# Your objective:
Quote exactly the lines from the start of the entries to the one with "All structures and", both ends included.

Material to process: Begin

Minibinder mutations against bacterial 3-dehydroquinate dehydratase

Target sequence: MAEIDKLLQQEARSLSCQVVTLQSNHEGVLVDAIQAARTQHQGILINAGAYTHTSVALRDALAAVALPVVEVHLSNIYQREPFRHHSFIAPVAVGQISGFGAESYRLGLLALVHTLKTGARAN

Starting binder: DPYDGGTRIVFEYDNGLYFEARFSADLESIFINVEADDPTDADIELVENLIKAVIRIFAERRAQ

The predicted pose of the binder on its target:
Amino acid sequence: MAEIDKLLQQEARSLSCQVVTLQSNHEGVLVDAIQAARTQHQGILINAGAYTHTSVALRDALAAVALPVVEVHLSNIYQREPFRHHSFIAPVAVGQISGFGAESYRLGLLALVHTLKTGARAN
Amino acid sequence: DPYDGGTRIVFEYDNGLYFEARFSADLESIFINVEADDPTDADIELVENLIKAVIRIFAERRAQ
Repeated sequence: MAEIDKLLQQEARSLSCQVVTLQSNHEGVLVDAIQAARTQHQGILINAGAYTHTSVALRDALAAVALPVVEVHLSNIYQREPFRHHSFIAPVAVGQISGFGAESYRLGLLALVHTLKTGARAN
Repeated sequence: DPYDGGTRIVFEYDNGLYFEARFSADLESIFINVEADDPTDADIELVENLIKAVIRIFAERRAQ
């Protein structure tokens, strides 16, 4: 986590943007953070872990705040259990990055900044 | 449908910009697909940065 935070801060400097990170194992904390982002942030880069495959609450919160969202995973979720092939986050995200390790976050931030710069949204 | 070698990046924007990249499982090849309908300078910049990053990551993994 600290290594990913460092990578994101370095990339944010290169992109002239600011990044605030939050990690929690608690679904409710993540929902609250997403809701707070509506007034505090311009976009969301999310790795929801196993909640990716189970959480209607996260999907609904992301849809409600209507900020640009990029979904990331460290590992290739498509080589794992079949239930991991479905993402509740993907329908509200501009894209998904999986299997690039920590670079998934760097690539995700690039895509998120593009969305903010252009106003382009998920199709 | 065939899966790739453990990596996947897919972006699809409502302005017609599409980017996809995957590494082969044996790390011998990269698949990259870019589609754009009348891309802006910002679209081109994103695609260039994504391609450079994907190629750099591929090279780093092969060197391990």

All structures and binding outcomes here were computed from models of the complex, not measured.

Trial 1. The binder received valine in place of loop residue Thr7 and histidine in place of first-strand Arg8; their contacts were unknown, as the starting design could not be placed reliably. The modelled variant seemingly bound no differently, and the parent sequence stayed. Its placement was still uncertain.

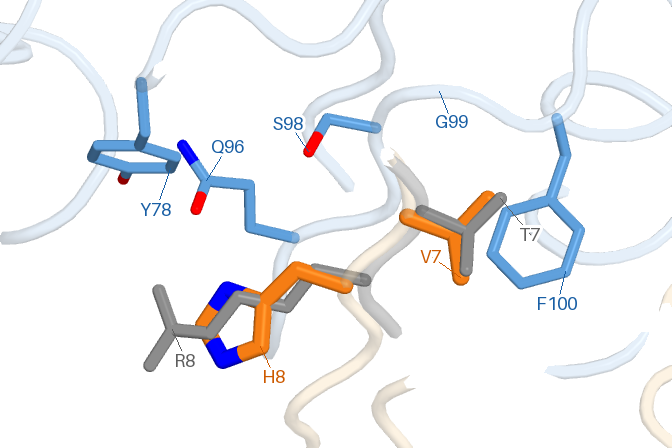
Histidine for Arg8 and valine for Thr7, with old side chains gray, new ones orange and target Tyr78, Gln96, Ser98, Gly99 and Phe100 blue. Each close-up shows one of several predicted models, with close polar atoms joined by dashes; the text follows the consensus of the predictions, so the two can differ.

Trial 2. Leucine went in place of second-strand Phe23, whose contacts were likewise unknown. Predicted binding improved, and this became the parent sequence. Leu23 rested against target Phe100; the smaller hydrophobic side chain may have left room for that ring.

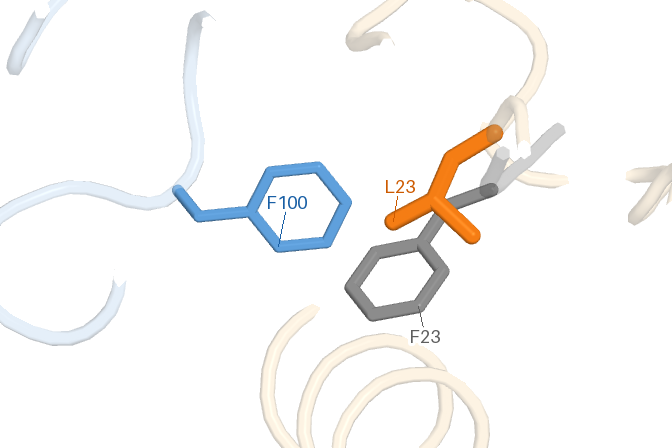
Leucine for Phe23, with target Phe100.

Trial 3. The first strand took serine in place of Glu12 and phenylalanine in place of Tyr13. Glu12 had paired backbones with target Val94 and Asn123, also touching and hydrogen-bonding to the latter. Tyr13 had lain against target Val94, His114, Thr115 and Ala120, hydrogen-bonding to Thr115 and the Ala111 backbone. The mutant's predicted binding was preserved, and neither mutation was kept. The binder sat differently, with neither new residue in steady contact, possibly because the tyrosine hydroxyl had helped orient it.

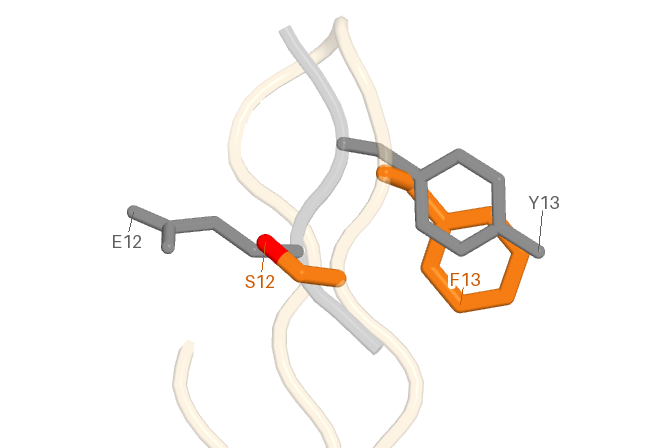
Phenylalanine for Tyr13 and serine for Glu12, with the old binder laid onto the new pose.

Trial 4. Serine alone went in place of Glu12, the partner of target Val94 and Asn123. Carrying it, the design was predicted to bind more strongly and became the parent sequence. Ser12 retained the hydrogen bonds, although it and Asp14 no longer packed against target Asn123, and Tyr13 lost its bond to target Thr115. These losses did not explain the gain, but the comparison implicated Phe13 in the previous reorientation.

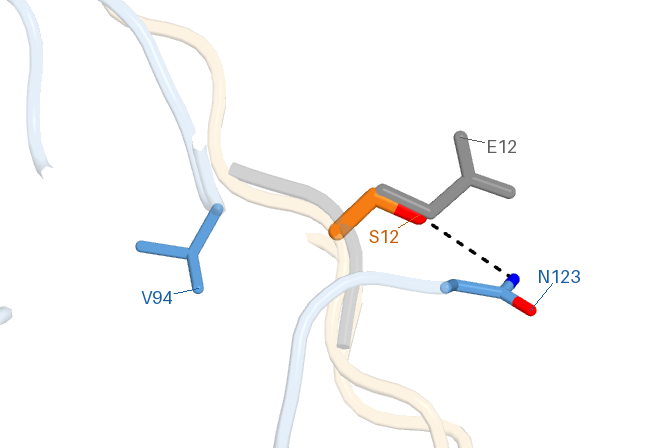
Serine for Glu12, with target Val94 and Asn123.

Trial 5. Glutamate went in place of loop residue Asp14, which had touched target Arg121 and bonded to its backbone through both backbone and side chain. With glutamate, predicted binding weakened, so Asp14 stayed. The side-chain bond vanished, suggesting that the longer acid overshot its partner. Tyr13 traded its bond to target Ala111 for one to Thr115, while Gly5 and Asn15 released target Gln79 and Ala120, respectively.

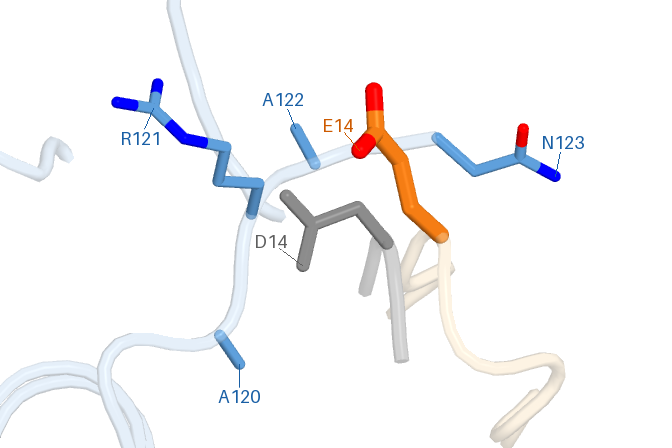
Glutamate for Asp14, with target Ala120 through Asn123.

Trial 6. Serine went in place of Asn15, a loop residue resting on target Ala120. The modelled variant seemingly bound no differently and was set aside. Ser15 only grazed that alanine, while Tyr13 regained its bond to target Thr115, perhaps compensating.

Material to process: End

# Response:
Minibinder mutations against bacterial 3-dehydroquinate dehydratase

Target sequence: MAEIDKLLQQEARSLSCQVVTLQSNHEGVLVDAIQAARTQHQGILINAGAYTHTSVALRDALAAVALPVVEVHLSNIYQREPFRHHSFIAPVAVGQISGFGAESYRLGLLALVHTLKTGARAN

Starting binder: DPYDGGTRIVFEYDNGLYFEARFSADLESIFINVEADDPTDADIELVENLIKAVIRIFAERRAQ

The predicted pose of the binder on its target:
Amino acid sequence: MAEIDKLLQQEARSLSCQVVTLQSNHEGVLVDAIQAARTQHQGILINAGAYTHTSVALRDALAAVALPVVEVHLSNIYQREPFRHHSFIAPVAVGQISGFGAESYRLGLLALVHTLKTGARAN
Amino acid sequence: DPYDGGTRIVFEYDNGLYFEARFSADLESIFINVEADDPTDADIELVENLIKAVIRIFAERRAQ
Repeated sequence: MAEIDKLLQQEARSLSCQVVTLQSNHEGVLVDAIQAARTQHQGILINAGAYTHTSVALRDALAAVALPVVEVHLSNIYQREPFRHHSFIAPVAVGQISGFGAESYRLGLLALVHTLKTGARAN
Repeated sequence: DPYDGGTRIVFEYDNGLYFEARFSADLESIFINVEADDPTDADIELVENLIKAVIRIFAERRAQ
């Protein structure tokens, strides 16, 4: 986590943007953070872990705040259990990055900044 | 449908910009697909940065 935070801060400097990170194992904390982002942030880069495959609450919160969202995973979720092939986050995200390790976050931030710069949204 | 070698990046924007990249499982090849309908300078910049990053990551993994 600290290594990913460092990578994101370095990339944010290169992109002239600011990044605030939050990690929690608690679904409710993540929902609250997403809701707070509506007034505090311009976009969301999310790795929801196993909640990716189970959480209607996260999907609904992301849809409600209507900020640009990029979904990331460290590992290739498509080589794992079949239930991991479905993402509740993907329908509200501009894209998904999986299997690039920590670079998934760097690539995700690039895509998120593009969305903010252009106003382009998920199709 | 065939899966790739453990990596996947897919972006699809409502302005017609599409980017996809995957590494082969044996790390011998990269698949990259870019589609754009009348891309802006910002679209081109994103695609260039994504391609450079994907190629750099591929090279780093092969060197391990």

All structures and binding outcomes here were computed from models of the complex, not measured.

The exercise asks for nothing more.